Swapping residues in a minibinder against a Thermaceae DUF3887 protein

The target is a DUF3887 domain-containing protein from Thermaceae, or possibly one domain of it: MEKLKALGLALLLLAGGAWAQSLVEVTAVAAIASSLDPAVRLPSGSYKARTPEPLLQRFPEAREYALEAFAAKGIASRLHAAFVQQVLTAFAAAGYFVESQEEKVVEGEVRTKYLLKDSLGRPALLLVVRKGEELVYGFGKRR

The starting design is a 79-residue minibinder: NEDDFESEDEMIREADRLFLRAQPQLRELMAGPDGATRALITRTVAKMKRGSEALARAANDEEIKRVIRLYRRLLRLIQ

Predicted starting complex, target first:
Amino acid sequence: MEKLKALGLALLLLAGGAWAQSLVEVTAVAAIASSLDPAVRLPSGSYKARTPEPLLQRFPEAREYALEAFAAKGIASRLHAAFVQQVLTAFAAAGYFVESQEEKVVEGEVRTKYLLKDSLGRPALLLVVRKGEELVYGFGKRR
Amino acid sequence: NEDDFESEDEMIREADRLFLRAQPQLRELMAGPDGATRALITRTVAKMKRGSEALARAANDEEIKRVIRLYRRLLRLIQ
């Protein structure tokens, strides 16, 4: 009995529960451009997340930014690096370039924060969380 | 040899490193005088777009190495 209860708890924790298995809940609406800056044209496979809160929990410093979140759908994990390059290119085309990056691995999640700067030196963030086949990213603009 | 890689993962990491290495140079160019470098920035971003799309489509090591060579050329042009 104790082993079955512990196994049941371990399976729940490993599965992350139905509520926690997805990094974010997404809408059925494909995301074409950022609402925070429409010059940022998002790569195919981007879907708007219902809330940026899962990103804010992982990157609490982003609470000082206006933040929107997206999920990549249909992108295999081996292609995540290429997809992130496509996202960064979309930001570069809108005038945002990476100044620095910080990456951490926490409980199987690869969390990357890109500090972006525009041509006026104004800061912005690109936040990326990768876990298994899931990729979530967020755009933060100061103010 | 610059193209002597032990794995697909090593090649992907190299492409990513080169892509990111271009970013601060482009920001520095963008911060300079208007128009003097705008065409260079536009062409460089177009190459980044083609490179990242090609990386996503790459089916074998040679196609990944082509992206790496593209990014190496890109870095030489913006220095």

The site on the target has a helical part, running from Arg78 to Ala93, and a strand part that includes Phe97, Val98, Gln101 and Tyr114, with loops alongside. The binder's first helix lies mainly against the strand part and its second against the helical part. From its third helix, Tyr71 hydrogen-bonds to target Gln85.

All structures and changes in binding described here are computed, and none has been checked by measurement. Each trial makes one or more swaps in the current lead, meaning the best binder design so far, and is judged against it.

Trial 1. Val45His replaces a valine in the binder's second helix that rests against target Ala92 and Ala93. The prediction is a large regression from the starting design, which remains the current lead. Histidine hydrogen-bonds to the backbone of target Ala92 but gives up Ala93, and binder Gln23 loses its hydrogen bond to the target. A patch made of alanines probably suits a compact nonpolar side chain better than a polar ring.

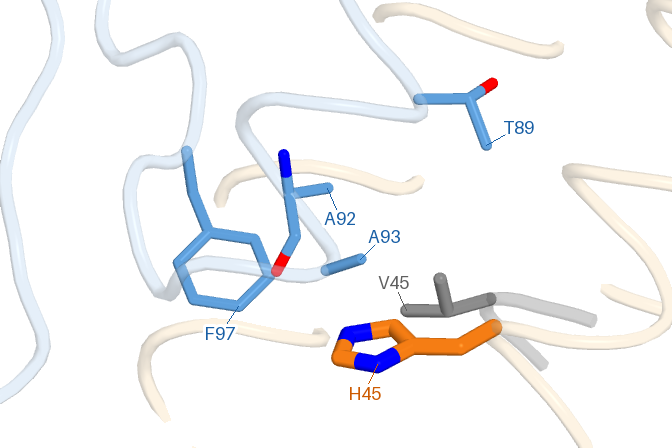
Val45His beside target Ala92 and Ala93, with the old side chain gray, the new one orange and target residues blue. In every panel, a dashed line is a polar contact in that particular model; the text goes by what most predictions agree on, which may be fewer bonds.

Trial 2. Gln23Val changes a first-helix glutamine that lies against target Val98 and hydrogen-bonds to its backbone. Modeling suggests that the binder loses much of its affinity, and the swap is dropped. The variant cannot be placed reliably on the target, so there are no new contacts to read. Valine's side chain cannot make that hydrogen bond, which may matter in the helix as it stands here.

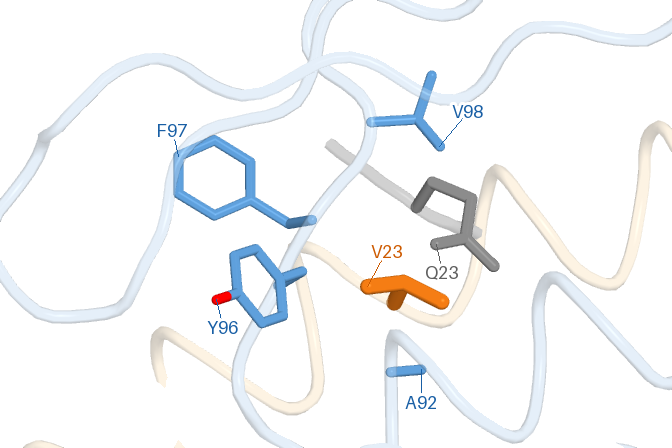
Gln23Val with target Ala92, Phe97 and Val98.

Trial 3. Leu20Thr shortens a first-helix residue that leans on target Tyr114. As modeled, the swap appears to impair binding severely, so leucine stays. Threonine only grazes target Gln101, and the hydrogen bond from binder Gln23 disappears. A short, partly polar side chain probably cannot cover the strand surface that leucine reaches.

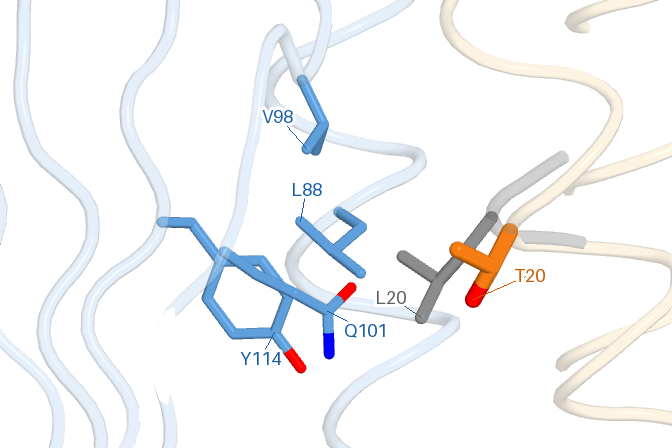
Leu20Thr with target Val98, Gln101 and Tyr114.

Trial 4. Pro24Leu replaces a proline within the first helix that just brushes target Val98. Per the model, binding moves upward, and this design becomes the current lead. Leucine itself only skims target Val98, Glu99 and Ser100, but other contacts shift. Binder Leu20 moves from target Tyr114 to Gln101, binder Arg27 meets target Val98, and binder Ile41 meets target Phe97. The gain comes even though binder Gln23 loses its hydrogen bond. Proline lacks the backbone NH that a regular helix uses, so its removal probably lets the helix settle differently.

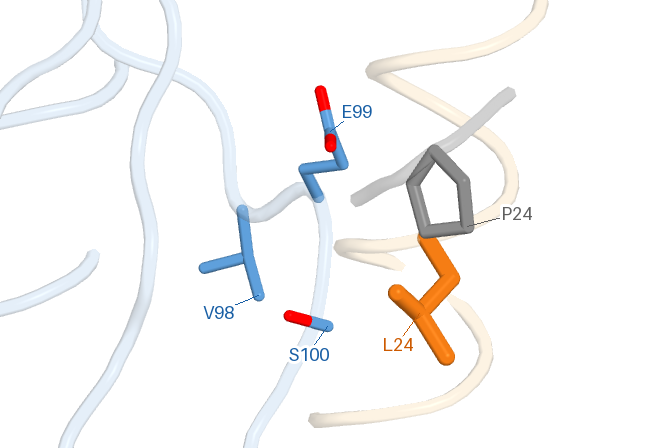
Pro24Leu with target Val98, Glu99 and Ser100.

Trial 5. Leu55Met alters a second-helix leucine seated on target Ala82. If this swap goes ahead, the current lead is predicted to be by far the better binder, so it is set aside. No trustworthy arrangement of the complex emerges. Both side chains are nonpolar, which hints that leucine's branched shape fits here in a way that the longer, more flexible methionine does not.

━━━━

EXERCISE BRIEF >> Apart from the pictures, the material above has to be repeated exactly.

RESPONSE TO THIS TASK >>
Swapping residues in a minibinder against a Thermaceae DUF3887 protein

The target is a DUF3887 domain-containing protein from Thermaceae, or possibly one domain of it: MEKLKALGLALLLLAGGAWAQSLVEVTAVAAIASSLDPAVRLPSGSYKARTPEPLLQRFPEAREYALEAFAAKGIASRLHAAFVQQVLTAFAAAGYFVESQEEKVVEGEVRTKYLLKDSLGRPALLLVVRKGEELVYGFGKRR

The starting design is a 79-residue minibinder: NEDDFESEDEMIREADRLFLRAQPQLRELMAGPDGATRALITRTVAKMKRGSEALARAANDEEIKRVIRLYRRLLRLIQ

Predicted starting complex, target first:
Amino acid sequence: MEKLKALGLALLLLAGGAWAQSLVEVTAVAAIASSLDPAVRLPSGSYKARTPEPLLQRFPEAREYALEAFAAKGIASRLHAAFVQQVLTAFAAAGYFVESQEEKVVEGEVRTKYLLKDSLGRPALLLVVRKGEELVYGFGKRR
Amino acid sequence: NEDDFESEDEMIREADRLFLRAQPQLRELMAGPDGATRALITRTVAKMKRGSEALARAANDEEIKRVIRLYRRLLRLIQ
């Protein structure tokens, strides 16, 4: 009995529960451009997340930014690096370039924060969380 | 040899490193005088777009190495 209860708890924790298995809940609406800056044209496979809160929990410093979140759908994990390059290119085309990056691995999640700067030196963030086949990213603009 | 890689993962990491290495140079160019470098920035971003799309489509090591060579050329042009 104790082993079955512990196994049941371990399976729940490993599965992350139905509520926690997805990094974010997404809408059925494909995301074409950022609402925070429409010059940022998002790569195919981007879907708007219902809330940026899962990103804010992982990157609490982003609470000082206006933040929107997206999920990549249909992108295999081996292609995540290429997809992130496509996202960064979309930001570069809108005038945002990476100044620095910080990456951490926490409980199987690869969390990357890109500090972006525009041509006026104004800061912005690109936040990326990768876990298994899931990729979530967020755009933060100061103010 | 610059193209002597032990794995697909090593090649992907190299492409990513080169892509990111271009970013601060482009920001520095963008911060300079208007128009003097705008065409260079536009062409460089177009190459980044083609490179990242090609990386996503790459089916074998040679196609990944082509992206790496593209990014190496890109870095030489913006220095």

The site on the target has a helical part, running from Arg78 to Ala93, and a strand part that includes Phe97, Val98, Gln101 and Tyr114, with loops alongside. The binder's first helix lies mainly against the strand part and its second against the helical part. From its third helix, Tyr71 hydrogen-bonds to target Gln85.

All structures and changes in binding described here are computed, and none has been checked by measurement. Each trial makes one or more swaps in the current lead, meaning the best binder design so far, and is judged against it.

Trial 1. Val45His replaces a valine in the binder's second helix that rests against target Ala92 and Ala93. The prediction is a large regression from the starting design, which remains the current lead. Histidine hydrogen-bonds to the backbone of target Ala92 but gives up Ala93, and binder Gln23 loses its hydrogen bond to the target. A patch made of alanines probably suits a compact nonpolar side chain better than a polar ring.

Val45His beside target Ala92 and Ala93, with the old side chain gray, the new one orange and target residues blue. In every panel, a dashed line is a polar contact in that particular model; the text goes by what most predictions agree on, which may be fewer bonds.

Trial 2. Gln23Val changes a first-helix glutamine that lies against target Val98 and hydrogen-bonds to its backbone. Modeling suggests that the binder loses much of its affinity, and the swap is dropped. The variant cannot be placed reliably on the target, so there are no new contacts to read. Valine's side chain cannot make that hydrogen bond, which may matter in the helix as it stands here.

Gln23Val with target Ala92, Phe97 and Val98.

Trial 3. Leu20Thr shortens a first-helix residue that leans on target Tyr114. As modeled, the swap appears to impair binding severely, so leucine stays. Threonine only grazes target Gln101, and the hydrogen bond from binder Gln23 disappears. A short, partly polar side chain probably cannot cover the strand surface that leucine reaches.

Leu20Thr with target Val98, Gln101 and Tyr114.

Trial 4. Pro24Leu replaces a proline within the first helix that just brushes target Val98. Per the model, binding moves upward, and this design becomes the current lead. Leucine itself only skims target Val98, Glu99 and Ser100, but other contacts shift. Binder Leu20 moves from target Tyr114 to Gln101, binder Arg27 meets target Val98, and binder Ile41 meets target Phe97. The gain comes even though binder Gln23 loses its hydrogen bond. Proline lacks the backbone NH that a regular helix uses, so its removal probably lets the helix settle differently.

Pro24Leu with target Val98, Glu99 and Ser100.

Trial 5. Leu55Met alters a second-helix leucine seated on target Ala82. If this swap goes ahead, the current lead is predicted to be by far the better binder, so it is set aside. No trustworthy arrangement of the complex emerges. Both side chains are nonpolar, which hints that leucine's branched shape fits here in a way that the longer, more flexible methionine does not.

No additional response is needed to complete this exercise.